By Mary Catherine Gaston
Well before sunrise on a crisp spring morning in rural Indiana, a small hospital receives an alert that an ambulance is in route, carrying a pregnant woman whose pre-term baby will need to be delivered by and receive critical neonatal care from a skeleton night-shift crew. In a county with no practicing pediatrician, obstetrician or neonatal specialist, the outlook for mother and child does not seem promising.
On a sweltering summer afternoon in Las Vegas, the alarming of diagnostic device sends a combat veteran suffering from Post Traumatic Stress Disorder scrambling for perceived safety in the corner of a clinical exam room. A young medical resident attempts to coax the terrified patient out of his hiding place, unsure of exactly how to interact with the man or properly treat the mental and behavioral scars of combat experience.

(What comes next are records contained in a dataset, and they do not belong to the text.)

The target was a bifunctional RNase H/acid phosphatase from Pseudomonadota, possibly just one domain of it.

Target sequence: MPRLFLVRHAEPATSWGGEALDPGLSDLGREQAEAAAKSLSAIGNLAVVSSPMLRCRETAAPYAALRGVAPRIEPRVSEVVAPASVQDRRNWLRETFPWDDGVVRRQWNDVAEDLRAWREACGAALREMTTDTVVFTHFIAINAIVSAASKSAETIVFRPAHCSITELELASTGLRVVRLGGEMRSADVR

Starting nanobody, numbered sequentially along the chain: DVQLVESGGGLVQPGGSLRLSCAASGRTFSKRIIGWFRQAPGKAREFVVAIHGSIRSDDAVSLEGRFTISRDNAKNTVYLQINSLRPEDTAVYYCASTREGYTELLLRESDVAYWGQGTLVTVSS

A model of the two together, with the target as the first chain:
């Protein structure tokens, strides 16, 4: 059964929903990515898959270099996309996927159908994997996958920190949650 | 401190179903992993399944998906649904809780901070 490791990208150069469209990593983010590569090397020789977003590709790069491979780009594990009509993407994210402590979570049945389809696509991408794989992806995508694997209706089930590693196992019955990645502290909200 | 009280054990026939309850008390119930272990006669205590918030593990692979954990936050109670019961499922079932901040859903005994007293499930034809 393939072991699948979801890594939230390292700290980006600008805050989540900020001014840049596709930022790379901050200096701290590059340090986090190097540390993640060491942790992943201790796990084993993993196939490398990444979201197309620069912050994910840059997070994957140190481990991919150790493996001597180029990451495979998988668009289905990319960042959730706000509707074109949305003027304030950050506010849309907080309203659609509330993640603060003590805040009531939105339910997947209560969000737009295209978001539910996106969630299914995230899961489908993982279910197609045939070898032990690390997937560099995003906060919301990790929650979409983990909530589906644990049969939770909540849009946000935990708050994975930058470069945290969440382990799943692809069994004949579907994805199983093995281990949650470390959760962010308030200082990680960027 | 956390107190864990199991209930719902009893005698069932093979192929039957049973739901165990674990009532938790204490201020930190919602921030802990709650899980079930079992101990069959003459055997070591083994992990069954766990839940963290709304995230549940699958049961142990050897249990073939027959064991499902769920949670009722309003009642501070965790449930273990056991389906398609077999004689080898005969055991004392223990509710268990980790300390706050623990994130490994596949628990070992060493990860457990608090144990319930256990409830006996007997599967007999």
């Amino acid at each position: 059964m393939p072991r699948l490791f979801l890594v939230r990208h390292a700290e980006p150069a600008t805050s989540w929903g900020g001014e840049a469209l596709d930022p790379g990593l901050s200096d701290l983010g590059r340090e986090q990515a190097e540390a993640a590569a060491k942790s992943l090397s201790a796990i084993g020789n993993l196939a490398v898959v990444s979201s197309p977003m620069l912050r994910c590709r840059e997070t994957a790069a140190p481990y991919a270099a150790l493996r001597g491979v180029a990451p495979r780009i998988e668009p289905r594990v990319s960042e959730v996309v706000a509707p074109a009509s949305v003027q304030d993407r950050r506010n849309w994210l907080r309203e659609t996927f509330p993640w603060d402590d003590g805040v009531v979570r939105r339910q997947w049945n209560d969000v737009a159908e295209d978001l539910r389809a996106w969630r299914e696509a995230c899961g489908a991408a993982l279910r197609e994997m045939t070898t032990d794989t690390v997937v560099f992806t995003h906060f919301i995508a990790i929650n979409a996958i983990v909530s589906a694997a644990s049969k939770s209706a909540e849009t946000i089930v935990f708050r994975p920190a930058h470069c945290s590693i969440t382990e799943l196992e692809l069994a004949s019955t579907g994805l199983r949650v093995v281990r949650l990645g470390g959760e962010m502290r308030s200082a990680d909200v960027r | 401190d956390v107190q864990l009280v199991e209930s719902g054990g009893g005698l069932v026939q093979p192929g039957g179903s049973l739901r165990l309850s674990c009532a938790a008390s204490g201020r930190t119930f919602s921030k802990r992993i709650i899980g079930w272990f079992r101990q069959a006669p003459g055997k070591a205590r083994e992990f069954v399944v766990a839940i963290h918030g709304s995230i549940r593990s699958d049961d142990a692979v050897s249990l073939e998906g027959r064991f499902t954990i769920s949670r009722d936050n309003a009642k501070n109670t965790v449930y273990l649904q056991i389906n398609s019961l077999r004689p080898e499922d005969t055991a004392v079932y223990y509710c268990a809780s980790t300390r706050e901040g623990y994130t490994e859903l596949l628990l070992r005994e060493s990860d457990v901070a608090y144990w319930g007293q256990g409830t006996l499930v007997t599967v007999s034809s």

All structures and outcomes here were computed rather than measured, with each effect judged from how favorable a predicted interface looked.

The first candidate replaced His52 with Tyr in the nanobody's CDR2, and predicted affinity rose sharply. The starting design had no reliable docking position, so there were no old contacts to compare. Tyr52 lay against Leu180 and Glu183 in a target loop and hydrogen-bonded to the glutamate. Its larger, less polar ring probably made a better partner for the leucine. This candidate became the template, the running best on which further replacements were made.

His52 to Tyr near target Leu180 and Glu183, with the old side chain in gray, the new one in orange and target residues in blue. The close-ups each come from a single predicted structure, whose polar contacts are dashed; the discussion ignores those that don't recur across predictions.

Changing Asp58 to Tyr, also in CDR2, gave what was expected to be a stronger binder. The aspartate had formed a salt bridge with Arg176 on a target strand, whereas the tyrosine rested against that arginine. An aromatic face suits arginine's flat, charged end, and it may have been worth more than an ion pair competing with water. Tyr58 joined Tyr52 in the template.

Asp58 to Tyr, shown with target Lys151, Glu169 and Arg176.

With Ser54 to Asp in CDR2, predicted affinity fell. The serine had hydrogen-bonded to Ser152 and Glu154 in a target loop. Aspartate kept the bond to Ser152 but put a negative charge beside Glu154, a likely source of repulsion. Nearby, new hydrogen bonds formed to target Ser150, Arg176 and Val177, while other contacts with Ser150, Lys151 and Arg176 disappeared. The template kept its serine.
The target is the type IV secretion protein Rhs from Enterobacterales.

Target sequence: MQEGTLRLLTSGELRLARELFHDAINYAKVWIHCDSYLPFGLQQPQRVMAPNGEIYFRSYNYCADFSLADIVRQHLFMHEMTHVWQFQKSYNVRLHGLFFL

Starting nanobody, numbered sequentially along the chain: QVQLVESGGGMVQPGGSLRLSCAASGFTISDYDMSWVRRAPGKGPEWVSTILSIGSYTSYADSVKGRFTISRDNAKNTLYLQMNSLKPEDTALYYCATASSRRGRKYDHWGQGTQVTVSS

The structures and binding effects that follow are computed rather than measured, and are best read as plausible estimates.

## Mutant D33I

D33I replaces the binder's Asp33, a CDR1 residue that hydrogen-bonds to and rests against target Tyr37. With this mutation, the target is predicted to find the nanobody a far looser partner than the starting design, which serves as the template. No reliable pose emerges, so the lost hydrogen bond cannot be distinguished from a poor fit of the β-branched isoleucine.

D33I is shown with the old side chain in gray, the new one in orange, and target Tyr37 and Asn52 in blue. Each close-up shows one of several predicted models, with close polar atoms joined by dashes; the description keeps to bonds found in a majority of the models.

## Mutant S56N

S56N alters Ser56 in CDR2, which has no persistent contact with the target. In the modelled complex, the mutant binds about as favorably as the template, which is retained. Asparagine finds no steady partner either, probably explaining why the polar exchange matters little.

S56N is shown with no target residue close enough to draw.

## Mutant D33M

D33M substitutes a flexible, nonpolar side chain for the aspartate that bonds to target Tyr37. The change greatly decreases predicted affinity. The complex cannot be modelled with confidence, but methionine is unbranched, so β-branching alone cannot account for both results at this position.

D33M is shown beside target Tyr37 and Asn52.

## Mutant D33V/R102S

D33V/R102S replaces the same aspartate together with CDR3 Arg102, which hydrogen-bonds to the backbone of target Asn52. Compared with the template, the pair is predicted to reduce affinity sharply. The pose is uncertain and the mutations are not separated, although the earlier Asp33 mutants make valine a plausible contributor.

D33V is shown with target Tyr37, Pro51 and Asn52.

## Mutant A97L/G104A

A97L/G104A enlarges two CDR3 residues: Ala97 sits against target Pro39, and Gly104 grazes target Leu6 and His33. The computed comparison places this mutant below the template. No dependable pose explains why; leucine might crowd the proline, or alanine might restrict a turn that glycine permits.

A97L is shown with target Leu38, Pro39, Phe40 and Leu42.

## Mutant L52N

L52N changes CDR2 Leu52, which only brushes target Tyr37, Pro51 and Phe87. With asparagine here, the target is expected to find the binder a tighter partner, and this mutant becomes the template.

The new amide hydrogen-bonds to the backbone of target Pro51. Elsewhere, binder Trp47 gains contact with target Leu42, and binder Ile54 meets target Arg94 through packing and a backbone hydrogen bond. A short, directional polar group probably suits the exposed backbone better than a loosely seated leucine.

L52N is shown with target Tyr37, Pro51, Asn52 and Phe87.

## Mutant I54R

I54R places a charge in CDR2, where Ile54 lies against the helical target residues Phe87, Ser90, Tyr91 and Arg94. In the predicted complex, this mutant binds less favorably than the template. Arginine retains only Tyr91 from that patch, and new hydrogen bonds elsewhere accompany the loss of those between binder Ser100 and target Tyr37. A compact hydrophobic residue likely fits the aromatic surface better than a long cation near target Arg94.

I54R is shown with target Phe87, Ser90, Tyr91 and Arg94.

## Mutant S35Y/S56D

In the colorful but cramped office of a school nurse in a small town in south Georgia, a medical school professor uses a device fashioned from foam flotation “noodles,” PVC pipe and rubber cement to teach first-year educators how to effectively apply pressure to a bleeding wound in order to keep an injured person alive until paramedics arrive on an accident scene.
All of these are real-life examples of medical simulations—training exercises designed to be realistic enough to prepare medical and paramedical professionals, law enforcement personnel, educators and community leaders to respond to situations they are likely to encounter. Though different in nature, all three scenarios have two characteristics in common: Each is carefully designed and facilitated by highly skilled medical simulation professionals. More importantly, the knowledge and experience afforded by each scenario have the significant potential to save one or more human lives.
“States all over this country are investing brain power, time and financial resources to find new, better ways to serve the health care needs of their rural populations, and many of those solutions are taking the form of medical simulation,” said David Bridges, interim director of Georgia’s Rural Center. “While Georgia is rich in medical assets, the health care situation in many rural places is just plain poor. Bridging the gap will bring true prosperity within reach, and so, it is a high priority for the Rural Center.”
Last month the center convened a symposium at Lake Blackshear near Cordele to examine the health and wellness challenges confronting rural Georgians and to begin to craft innovative solutions, possibly including training through simulation. The center envisions the conversation will lead to the establishment of the Georgia Medical Education and Technology (G-MET) Experience and hopes influencers from throughout the rural health care spectrum will join the effort.
Though Georgia boasts multiple schools, colleges and universities offering degrees in medicine, nursing and related fields, many of the state’s 120 rural counties have critically low or no access to medical professionals and services. Out of 159 counties, 75—nearly half—have no OBGYN, 63 have no pediatrician, and eight counties have no physician at all. Practices in some rural places face doctor-to-patient ratios so high that quality care is nearly impossible because demand so far outweighs supply.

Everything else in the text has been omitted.